No. 3 in the Raynor arsenal is Eden, a repeat of the original Eden, No. 11 at the Old Course at St. Andrews.
No. 6 is the Redan, a French word for a kind of fortification. It comes from North Berwick, in Scotland. It’s a par-3 of 205 yards, with the green sloping left-to-right, with deep, steep-sided bunkers front right and back left. The 11th hole, Short, is a 156-yard par-3, almost an island green, nearly surrounded by sand.

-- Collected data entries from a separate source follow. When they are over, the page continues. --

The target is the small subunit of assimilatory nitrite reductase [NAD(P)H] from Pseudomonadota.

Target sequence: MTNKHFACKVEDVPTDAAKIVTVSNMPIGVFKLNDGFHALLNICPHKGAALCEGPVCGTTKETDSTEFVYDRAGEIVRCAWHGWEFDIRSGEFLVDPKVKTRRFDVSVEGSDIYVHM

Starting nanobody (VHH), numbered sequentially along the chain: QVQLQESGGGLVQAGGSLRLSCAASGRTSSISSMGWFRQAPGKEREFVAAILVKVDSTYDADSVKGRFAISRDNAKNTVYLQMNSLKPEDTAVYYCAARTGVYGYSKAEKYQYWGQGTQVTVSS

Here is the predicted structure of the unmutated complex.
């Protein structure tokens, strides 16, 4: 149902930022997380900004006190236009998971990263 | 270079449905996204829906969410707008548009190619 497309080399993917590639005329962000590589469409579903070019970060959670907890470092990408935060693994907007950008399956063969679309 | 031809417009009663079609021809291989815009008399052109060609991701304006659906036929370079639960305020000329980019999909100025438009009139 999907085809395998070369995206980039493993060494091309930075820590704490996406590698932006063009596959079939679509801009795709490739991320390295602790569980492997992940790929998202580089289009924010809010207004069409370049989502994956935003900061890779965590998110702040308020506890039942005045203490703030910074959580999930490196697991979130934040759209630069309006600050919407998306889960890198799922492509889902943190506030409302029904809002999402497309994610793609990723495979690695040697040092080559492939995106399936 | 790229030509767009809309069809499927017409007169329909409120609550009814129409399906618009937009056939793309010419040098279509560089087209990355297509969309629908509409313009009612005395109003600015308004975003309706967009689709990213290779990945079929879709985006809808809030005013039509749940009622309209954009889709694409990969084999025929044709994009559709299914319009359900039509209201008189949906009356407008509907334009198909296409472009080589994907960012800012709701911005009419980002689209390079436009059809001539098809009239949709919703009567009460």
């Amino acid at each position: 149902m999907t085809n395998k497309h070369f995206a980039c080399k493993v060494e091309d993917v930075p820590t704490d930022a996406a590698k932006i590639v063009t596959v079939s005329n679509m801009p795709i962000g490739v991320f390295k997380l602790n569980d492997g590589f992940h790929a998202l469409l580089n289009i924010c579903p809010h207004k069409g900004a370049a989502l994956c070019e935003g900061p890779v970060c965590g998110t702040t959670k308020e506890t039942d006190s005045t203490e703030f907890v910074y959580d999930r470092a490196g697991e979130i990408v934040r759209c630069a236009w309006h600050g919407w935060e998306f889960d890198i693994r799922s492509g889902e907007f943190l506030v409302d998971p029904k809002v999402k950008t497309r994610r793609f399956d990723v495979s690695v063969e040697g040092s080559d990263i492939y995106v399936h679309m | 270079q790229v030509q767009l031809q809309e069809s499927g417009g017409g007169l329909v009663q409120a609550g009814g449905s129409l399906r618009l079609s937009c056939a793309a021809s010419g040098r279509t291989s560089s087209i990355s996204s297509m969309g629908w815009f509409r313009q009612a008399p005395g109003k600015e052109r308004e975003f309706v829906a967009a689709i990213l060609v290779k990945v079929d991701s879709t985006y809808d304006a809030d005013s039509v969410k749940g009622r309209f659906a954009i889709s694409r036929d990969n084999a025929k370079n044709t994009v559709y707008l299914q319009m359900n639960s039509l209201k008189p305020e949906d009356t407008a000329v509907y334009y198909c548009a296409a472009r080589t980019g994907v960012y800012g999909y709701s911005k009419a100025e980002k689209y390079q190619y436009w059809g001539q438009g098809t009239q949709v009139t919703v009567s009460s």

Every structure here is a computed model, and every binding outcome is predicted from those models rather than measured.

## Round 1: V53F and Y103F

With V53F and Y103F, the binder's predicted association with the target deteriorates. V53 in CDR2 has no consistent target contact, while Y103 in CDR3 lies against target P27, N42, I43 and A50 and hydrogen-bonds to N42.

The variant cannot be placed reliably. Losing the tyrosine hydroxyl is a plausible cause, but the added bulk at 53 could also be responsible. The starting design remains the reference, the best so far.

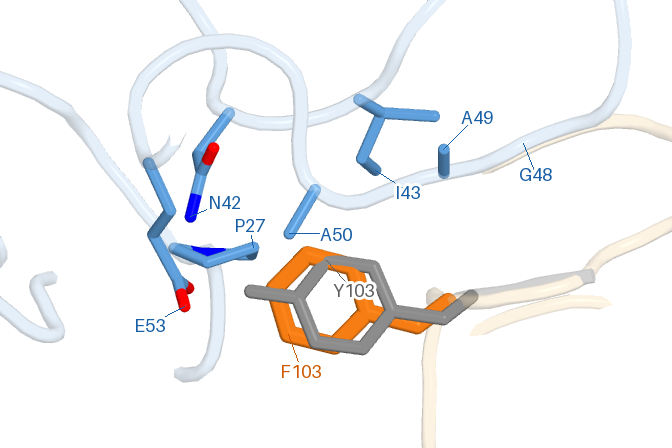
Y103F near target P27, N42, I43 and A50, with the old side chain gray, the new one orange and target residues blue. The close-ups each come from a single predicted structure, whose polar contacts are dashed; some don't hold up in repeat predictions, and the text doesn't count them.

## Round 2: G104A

And then the Raynor-Macdonald piece de resistance is the strange-looking Biarritz, the par-3 17th, at 231 yards. Macdonald saw it as the “Chasm” hole that Scotland’s Willie Dunn created at the French resort of Biarritz. The green, facing the golfer, is rectangular, about 32 yards wide and 72 yards deep. About a third of the way in from the front, running across the green, is what looks like a drainage ditch. It’s a swale, four feet deep and part of the green.
Interestingly, the rectangle with the swale recreates one of the great mysteries of mathematics, the Golden Ratio. Perhaps Raynor, an engineer, was thinking of that. That canyon also creates one of golf’s mysteries—how to putt if you’re on one section of the green and the pin is on the other.
Truth be told, golfers would play in an alley if the money were right. So the question of admiring Fox Chapel’s architecture and harmony would be clinical. As a playing ground, it’s not like that widow-maker across the Allegheny, Oakmont. Fox Chapel is guile to be exposed, a puzzle to be solved. It shouldn’t surprise anyone that the winning score could be, say, a plump 18 under par. Of course, members of any club find such a statement a blot on the escutcheon and an affront to family honor.
But as Scully, Fox Chapel’s president said, “I don’t care what they shoot, as long as they enjoy the course.”